陳三尺轉身撐在彈藥箱上面,迅速一個起跳,側身翻了過去。一邊往莫思可剛才翻找東西的位置跑,一邊問:“你找到了什麽好東西?”
胖子被陳三尺突如其來的動作和問題弄的一愣,無奈屁股上有傷做不了大動作,只能繞遠兒一路小跑跑到對方身邊。
撞門的聲音還在繼續,頻率越來越高。
“我……我找到了……手雷!”莫思可跑到陳三尺跟前,伸手掀開了一個彈藥箱的蓋子。
只見箱子裡零零散散放著些手雷,粗略的數了一下,也就五六個。
“還有其他的嗎?”陳三尺拿起一個手雷又問。
“能找到這些已經不錯了!你不知道我翻了多少空箱子!”
陳三尺一轉頭,果然看見一地的空彈藥箱,
心說看來上一波人攜帶空間有限,這是實在塞不下的。這種型號的手雷殺傷半徑只有六米左右,但是管它多少,有總比沒有強。 想到這兒,拿起幾個就遞給了莫思可,邊遞邊對胖子說:“你肯定用過手雷吧!拿好,馬上就要用到了!”

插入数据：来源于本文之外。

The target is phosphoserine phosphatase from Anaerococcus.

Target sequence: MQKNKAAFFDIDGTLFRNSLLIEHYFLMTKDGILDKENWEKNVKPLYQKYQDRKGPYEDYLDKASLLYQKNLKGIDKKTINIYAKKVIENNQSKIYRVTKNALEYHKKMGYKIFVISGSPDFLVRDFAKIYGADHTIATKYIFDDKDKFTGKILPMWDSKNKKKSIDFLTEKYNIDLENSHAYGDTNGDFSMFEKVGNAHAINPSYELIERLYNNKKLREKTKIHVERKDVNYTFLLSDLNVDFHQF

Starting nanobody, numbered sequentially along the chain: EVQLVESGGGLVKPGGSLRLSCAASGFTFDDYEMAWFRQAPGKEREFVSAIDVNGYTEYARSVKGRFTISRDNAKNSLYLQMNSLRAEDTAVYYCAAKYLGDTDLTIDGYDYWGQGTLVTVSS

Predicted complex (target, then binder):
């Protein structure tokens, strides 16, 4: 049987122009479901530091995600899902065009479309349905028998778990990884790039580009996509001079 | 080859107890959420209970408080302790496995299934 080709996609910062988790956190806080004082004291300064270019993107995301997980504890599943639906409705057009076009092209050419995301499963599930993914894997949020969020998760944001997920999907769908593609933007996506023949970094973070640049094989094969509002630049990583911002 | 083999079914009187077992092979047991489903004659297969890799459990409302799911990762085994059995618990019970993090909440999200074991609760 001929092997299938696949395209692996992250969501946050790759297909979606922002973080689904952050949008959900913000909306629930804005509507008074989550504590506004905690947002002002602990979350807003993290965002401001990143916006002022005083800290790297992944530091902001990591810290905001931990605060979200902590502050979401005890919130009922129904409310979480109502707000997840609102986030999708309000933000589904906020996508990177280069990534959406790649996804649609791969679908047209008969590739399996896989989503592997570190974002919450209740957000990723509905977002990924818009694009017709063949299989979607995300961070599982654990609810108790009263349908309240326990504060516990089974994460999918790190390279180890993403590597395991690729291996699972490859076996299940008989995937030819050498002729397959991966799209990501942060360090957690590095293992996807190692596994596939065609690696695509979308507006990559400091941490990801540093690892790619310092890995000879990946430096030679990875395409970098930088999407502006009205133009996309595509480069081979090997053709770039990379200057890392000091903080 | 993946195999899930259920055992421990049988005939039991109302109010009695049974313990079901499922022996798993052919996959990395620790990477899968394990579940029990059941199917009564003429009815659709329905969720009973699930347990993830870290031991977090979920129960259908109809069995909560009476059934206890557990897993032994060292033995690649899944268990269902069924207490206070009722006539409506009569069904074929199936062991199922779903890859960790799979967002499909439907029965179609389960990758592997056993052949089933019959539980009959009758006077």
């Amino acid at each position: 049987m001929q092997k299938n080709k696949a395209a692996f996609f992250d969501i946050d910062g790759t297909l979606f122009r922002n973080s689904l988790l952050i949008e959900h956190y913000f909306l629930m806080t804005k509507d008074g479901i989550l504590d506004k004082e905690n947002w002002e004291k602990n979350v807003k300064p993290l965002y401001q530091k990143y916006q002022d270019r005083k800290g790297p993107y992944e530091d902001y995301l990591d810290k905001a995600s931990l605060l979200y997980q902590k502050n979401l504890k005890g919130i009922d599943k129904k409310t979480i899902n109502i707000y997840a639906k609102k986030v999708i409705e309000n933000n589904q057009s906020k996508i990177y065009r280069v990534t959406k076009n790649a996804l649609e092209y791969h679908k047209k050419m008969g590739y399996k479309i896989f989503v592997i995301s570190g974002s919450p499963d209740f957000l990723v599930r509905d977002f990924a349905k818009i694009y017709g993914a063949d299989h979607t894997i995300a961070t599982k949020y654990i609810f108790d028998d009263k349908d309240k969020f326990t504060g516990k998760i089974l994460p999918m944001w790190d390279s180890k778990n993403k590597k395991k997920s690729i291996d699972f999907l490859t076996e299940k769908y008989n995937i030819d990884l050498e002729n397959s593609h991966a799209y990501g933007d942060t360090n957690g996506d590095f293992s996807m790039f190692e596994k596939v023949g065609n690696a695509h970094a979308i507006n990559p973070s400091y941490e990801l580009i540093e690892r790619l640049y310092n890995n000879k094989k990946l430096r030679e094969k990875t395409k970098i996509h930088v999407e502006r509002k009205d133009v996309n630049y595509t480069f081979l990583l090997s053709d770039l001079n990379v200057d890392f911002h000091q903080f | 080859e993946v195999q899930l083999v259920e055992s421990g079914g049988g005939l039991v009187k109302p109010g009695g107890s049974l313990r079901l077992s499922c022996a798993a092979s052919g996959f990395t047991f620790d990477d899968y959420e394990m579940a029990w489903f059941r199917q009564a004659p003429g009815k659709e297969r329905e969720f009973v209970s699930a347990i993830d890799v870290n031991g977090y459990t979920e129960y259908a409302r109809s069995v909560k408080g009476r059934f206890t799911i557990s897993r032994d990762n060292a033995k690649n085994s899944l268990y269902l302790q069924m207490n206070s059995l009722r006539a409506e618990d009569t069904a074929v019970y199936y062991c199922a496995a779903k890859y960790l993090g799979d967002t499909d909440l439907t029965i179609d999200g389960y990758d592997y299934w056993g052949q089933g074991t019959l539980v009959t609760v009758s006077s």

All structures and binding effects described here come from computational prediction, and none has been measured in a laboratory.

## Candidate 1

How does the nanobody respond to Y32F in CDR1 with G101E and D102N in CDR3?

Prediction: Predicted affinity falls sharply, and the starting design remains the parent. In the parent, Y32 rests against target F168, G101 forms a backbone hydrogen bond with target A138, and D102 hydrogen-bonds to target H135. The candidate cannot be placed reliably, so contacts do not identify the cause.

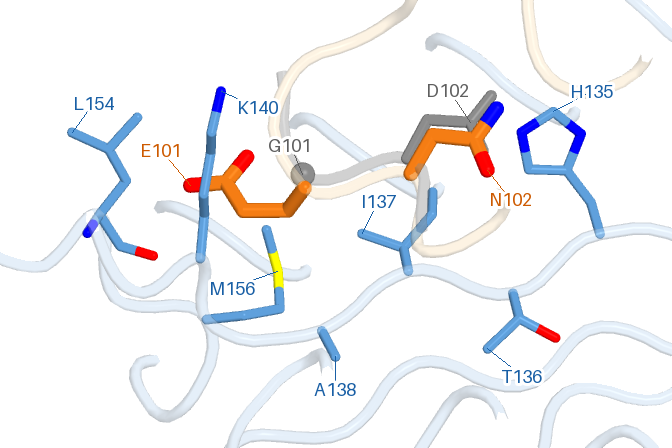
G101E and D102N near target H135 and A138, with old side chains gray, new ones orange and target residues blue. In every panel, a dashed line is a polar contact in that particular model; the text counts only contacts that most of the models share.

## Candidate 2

胖子一臉懵逼的接過手雷往懷裡揣,巨大的撞門聲讓他把陳三尺的話聽了個斷斷續續,剛要開口問,陳三尺忽然大喊一聲:“趴下!!!”按住他的腦袋就往要彈藥箱後面躲。
幾乎是同時,“咣!”的一聲巨響,緊接著“嘭!”的一聲,聲音大到用震耳欲聾來形容都毫不誇張。莫思可完全不是被陳三尺按蹲下的,是被聲音嚇出了條件反射,手電一扔,抱著頭就跪了下去。
所有的事情都在電光火石的瞬間發生,躲在彈藥箱後面的兩人明顯感覺面前成排的箱體一震。
莫思可的手電脫手之後壓根來不及去撿,唯一的可控光源在陳三尺手中,但完全來不及看清到底發生了什麽事,一股濃烈的腐臭味兒瞬間襲來,與此同時,一連串的嘶吼聲爭先恐後撞擊著耳膜。
門被撞開了。
莫思可看向陳三尺的眼神都快哭了。
說時遲, 那時快,陳三尺從莫思可懷裡拽出個手雷,拔出保險銷就朝門的方向就扔了出去。
”轟隆!!!“
瞬間一聲巨響,黑暗中火光一閃,有氣浪襲來。成排的箱體猛的一震,有什麽東西擦著頭頂飛過去。緊接著是各種東西落地的聲音,在殺傷半徑范圍的東西被炸的七零八落。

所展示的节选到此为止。